__What the task asks__
Filter the entries beneath this task, copying only the lines that hold the word "Repeated".
** Data shown follows **
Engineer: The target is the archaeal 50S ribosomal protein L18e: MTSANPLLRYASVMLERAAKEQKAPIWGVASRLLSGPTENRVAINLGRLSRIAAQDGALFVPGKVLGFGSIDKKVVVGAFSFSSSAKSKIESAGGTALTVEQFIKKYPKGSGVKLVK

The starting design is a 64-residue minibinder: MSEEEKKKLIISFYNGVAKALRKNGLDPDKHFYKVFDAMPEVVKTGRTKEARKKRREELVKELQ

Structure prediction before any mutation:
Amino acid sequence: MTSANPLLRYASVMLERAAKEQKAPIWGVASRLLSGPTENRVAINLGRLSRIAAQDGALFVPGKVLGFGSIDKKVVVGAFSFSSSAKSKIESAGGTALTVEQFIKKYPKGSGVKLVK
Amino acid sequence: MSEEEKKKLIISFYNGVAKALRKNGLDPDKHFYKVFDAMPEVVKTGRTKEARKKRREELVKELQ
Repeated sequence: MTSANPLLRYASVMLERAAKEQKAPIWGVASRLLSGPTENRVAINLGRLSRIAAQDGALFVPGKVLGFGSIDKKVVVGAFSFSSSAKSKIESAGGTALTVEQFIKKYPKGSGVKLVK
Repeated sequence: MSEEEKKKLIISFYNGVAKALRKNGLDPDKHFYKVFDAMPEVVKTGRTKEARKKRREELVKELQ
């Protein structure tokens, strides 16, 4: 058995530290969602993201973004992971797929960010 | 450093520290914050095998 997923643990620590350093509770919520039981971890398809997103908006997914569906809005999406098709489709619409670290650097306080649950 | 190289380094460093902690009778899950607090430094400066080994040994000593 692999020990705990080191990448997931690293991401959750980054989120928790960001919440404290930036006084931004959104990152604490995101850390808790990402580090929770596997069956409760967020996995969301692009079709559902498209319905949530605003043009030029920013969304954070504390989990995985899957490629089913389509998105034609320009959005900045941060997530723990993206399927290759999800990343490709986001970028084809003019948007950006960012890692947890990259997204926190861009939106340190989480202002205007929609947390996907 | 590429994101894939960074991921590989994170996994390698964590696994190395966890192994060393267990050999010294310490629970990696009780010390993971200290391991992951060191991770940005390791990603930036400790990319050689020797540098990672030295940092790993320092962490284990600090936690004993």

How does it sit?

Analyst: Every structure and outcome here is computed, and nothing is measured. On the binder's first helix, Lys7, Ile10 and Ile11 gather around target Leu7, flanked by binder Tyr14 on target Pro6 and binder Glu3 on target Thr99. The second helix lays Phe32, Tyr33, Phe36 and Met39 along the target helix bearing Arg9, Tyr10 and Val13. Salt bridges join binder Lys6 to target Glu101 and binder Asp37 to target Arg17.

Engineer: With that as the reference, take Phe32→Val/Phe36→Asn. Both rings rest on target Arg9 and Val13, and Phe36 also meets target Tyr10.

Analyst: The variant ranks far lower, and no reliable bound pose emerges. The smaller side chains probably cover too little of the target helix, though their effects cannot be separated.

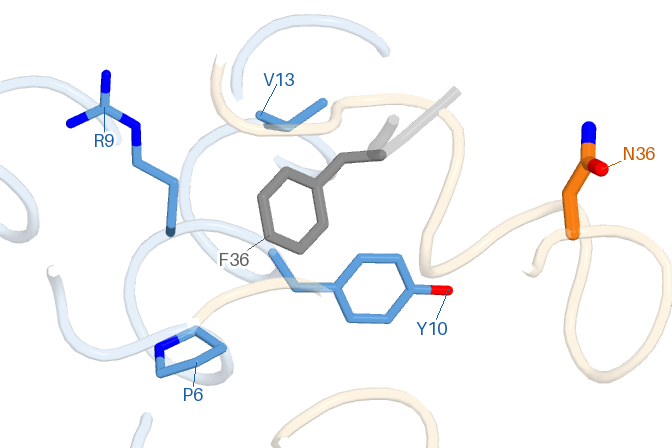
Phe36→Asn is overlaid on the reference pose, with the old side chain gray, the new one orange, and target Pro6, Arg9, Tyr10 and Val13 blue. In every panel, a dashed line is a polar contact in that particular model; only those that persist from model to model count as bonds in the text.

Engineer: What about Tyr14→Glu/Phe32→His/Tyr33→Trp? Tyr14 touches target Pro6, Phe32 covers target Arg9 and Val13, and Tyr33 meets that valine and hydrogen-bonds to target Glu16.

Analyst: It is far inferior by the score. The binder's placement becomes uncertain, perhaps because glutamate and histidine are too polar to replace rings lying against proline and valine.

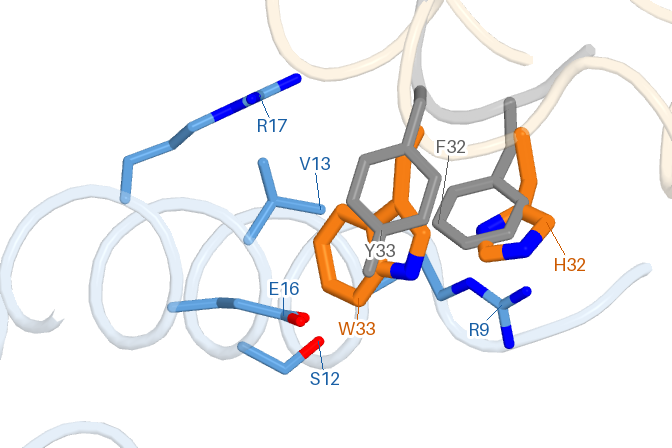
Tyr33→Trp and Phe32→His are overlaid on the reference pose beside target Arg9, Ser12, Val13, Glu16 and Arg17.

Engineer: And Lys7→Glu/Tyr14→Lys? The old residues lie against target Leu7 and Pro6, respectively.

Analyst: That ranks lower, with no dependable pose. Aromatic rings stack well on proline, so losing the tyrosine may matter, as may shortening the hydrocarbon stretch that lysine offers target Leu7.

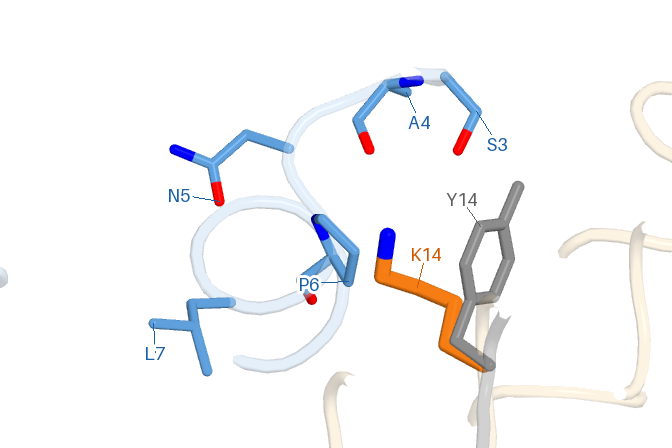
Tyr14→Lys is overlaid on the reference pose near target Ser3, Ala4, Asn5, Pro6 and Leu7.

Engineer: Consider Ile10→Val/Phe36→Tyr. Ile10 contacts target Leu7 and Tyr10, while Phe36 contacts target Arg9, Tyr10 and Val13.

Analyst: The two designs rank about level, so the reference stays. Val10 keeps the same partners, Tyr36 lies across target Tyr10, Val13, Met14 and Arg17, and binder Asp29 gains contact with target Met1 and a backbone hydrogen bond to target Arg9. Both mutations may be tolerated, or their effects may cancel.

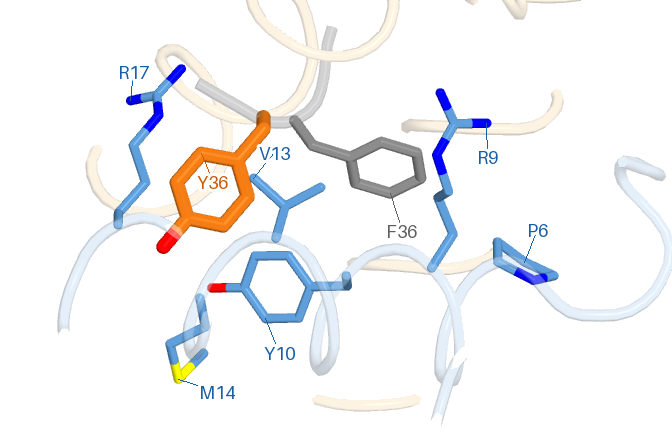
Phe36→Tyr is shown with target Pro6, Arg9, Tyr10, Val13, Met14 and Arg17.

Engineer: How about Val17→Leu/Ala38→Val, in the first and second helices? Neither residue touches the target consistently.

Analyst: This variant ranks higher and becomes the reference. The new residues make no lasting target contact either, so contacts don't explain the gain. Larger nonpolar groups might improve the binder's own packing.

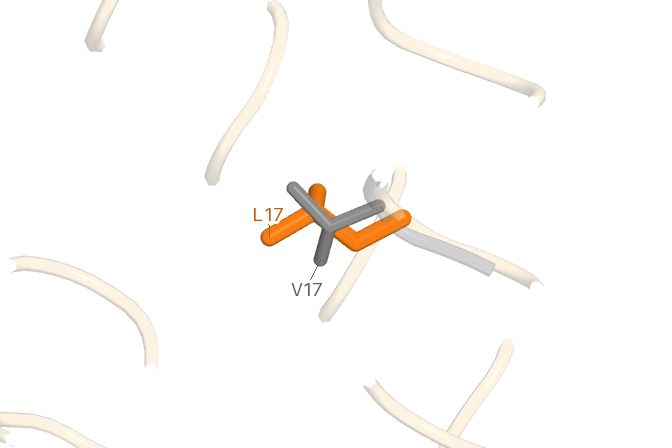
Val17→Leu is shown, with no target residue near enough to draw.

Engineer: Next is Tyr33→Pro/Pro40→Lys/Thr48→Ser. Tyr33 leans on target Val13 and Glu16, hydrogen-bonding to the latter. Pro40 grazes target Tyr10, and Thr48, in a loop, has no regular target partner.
** End of Data shown **
__Written response__
Repeated sequence: MTSANPLLRYASVMLERAAKEQKAPIWGVASRLLSGPTENRVAINLGRLSRIAAQDGALFVPGKVLGFGSIDKKVVVGAFSFSSSAKSKIESAGGTALTVEQFIKKYPKGSGVKLVK
Repeated sequence: MSEEEKKKLIISFYNGVAKALRKNGLDPDKHFYKVFDAMPEVVKTGRTKEARKKRREELVKELQ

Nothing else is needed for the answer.